[MATERIAL SHOWN Boundary: Start]

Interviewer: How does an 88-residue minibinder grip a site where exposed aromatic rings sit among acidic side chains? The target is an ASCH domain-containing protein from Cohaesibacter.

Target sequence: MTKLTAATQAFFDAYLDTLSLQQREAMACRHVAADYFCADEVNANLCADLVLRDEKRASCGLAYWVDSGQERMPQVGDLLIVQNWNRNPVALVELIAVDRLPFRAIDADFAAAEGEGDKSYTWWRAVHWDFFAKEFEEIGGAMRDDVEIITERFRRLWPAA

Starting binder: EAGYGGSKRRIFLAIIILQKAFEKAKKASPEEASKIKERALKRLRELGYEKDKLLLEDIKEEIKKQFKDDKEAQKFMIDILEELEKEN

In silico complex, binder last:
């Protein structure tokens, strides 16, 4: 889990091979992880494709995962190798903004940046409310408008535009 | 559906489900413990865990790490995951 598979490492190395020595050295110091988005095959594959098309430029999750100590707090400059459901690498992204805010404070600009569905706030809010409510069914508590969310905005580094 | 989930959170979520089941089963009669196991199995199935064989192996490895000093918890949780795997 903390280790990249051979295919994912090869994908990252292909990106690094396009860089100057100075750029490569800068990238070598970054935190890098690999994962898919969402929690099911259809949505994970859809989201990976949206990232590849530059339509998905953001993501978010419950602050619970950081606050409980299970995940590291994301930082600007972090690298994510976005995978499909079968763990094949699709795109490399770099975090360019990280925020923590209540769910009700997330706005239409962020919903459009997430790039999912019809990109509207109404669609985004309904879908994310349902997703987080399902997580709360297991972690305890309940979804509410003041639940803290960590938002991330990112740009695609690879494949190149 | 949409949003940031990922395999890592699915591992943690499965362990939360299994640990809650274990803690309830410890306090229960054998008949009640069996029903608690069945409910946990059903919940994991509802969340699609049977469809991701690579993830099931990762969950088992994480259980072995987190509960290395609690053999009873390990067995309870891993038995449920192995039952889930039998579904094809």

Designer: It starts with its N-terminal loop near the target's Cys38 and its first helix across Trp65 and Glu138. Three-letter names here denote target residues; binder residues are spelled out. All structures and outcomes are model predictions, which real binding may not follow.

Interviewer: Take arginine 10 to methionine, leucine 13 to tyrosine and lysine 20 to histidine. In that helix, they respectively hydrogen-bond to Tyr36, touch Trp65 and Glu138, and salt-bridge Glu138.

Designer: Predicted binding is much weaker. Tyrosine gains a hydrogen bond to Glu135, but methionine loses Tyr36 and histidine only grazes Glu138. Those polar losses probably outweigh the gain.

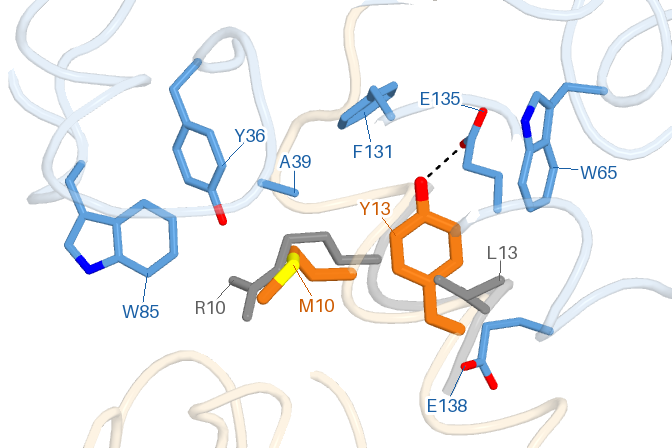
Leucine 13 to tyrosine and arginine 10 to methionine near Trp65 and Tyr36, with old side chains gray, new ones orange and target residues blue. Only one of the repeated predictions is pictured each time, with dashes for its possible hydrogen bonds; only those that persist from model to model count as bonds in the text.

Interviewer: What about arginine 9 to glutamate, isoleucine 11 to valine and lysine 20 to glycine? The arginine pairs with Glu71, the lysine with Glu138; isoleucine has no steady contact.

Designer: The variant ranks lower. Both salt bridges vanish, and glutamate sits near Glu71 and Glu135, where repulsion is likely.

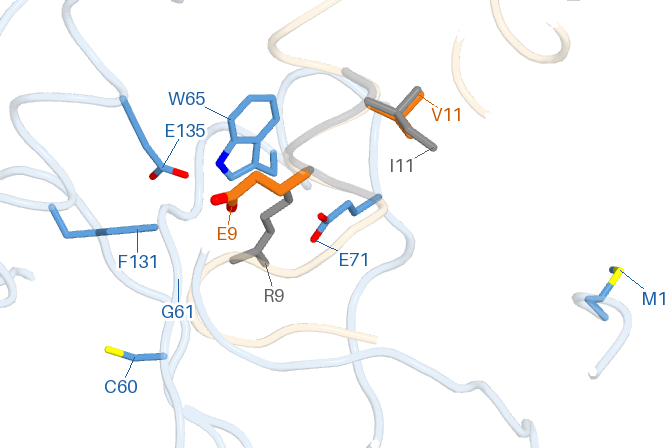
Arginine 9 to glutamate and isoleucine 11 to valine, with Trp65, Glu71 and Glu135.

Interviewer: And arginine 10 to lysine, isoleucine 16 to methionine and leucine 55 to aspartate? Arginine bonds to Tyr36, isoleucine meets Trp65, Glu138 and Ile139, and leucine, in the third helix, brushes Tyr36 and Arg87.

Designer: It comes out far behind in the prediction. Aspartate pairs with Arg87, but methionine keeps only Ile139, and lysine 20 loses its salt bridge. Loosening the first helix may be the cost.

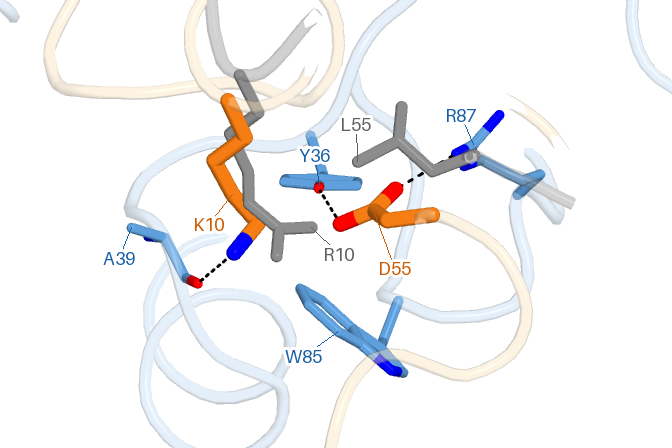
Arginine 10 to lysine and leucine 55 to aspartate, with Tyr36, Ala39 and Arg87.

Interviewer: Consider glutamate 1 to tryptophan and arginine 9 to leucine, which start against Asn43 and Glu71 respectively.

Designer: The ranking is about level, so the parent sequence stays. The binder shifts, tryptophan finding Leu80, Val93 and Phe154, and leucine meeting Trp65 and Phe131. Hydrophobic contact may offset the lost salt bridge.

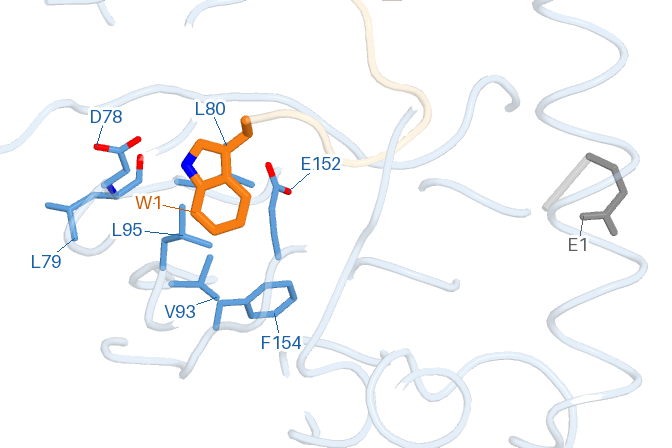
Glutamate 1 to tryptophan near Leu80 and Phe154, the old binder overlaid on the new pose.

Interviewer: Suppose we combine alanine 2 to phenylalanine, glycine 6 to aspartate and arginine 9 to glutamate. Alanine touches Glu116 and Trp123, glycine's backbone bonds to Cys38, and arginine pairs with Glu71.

[MATERIAL SHOWN Boundary: End]

-- GOAL OF THE EXERCISE --
Print only what lies in the material above starting at the line with "Arginine 9 to glutamate and" and ending at the line with "Designer: It comes", every line exactly as given.

-- ANSWER SECTION --
Arginine 9 to glutamate and isoleucine 11 to valine, with Trp65, Glu71 and Glu135.

Interviewer: And arginine 10 to lysine, isoleucine 16 to methionine and leucine 55 to aspartate? Arginine bonds to Tyr36, isoleucine meets Trp65, Glu138 and Ile139, and leucine, in the third helix, brushes Tyr36 and Arg87.

Designer: It comes out far behind in the prediction. Aspartate pairs with Arg87, but methionine keeps only Ile139, and lysine 20 loses its salt bridge. Loosening the first helix may be the cost.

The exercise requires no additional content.